Dans un ballet qui semble avoir été réglé par avance, Biden a de son côté immédiatement adoubé sa vice-présidente. D'autres poids lourds du parti ont embrayé, comme le couple Clinton ou le gouverneur de Californie, Gavin Newsom, qui était pourtant vu comme un possible rival. En revanche, Barack Obama s'est montré beaucoup plus prudent, s'abstenant de tout message de soutien à l'endroit de l'ancienne procureure. Les instances du parti démocrate se réuniront mercredi pour définir les règles de nomination du futur candidat.

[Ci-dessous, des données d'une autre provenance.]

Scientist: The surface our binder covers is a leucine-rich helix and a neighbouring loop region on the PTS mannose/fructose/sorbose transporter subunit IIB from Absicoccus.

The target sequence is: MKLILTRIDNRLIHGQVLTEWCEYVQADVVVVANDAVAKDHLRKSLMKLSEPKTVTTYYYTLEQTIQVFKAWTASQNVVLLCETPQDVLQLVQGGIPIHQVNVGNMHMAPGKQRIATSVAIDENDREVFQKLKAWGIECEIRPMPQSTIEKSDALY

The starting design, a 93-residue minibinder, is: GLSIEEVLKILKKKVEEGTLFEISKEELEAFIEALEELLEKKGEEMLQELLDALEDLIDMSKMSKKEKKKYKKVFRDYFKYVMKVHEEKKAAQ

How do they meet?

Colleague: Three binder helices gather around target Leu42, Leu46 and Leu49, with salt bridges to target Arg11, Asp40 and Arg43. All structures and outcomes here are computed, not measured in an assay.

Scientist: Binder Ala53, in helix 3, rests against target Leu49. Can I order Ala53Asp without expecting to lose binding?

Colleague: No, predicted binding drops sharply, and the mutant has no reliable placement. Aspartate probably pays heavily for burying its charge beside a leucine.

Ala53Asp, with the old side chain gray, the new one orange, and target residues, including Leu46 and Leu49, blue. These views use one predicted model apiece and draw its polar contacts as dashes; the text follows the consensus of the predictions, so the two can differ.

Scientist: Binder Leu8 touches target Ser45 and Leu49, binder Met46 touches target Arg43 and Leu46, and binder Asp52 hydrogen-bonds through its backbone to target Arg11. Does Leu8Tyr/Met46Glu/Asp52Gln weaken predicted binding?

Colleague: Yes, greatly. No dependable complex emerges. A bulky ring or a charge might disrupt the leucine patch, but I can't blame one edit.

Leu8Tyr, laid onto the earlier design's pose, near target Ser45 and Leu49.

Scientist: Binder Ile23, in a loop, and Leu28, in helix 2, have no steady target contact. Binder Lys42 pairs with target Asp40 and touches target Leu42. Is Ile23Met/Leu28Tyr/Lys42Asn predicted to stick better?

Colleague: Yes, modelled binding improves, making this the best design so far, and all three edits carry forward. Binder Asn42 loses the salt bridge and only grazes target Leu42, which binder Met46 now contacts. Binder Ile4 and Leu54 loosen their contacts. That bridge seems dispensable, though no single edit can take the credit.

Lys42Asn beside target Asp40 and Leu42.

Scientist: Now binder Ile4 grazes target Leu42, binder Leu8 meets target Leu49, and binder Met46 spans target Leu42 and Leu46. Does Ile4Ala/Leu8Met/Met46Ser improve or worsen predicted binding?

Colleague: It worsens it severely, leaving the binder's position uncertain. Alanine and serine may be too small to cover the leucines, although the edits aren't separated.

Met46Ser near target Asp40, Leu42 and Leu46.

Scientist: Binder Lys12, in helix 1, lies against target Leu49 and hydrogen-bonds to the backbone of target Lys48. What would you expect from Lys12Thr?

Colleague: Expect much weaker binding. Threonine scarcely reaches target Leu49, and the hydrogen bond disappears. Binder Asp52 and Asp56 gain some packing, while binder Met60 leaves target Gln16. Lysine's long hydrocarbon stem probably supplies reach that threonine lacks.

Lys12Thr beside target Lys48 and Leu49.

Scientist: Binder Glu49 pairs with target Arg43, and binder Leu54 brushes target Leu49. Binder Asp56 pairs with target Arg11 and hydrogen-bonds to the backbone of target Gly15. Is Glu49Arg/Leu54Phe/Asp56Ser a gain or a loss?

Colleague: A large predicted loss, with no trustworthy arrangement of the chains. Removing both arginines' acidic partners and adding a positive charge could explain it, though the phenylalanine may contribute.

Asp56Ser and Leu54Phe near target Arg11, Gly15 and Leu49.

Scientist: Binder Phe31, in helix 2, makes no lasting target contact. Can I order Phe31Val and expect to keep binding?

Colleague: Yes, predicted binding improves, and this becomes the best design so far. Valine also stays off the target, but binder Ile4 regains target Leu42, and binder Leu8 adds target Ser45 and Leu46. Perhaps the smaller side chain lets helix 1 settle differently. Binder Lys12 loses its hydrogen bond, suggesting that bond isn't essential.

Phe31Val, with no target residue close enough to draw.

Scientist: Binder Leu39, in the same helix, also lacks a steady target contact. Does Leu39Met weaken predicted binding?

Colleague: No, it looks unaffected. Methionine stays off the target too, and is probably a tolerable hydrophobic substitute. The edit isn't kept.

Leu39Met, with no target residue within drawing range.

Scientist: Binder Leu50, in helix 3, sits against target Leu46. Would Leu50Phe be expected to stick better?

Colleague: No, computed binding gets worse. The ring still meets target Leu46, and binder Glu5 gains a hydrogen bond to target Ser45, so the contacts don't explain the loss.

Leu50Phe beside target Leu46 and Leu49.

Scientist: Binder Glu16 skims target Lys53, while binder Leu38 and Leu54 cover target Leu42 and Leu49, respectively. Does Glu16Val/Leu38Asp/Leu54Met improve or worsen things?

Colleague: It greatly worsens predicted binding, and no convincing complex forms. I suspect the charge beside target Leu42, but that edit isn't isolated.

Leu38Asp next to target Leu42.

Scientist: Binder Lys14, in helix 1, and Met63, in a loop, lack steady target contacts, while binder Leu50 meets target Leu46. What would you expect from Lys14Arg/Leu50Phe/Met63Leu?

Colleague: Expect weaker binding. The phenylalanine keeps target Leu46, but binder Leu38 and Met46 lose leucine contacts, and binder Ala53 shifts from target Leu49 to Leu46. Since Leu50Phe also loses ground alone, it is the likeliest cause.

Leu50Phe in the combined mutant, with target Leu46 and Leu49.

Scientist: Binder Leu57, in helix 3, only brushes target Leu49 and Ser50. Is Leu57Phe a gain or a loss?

Habituée à briser les plafonds de verre

Depuis son élection à la vice-présidence en 2020, Kamala Harris, 59 ans, a toujours montré une loyauté sans faille au président. Ces dernières semaines plus que d'habitude, excusant les lapsus du candidat, expliquant ses postures, défendant son programme. « Nous croyons en notre président, Joe Biden, et nous croyons en ce qu'il représente », a-t-elle déclaré juste après le débat télévisé. Une fidélité qui ferait presque oublier ces années où l'élue a attiré les critiques, peinant à convaincre son propre camp. Et une fidélité qui pourrait rapporter gros maintenant que Biden a lâché l'affaire.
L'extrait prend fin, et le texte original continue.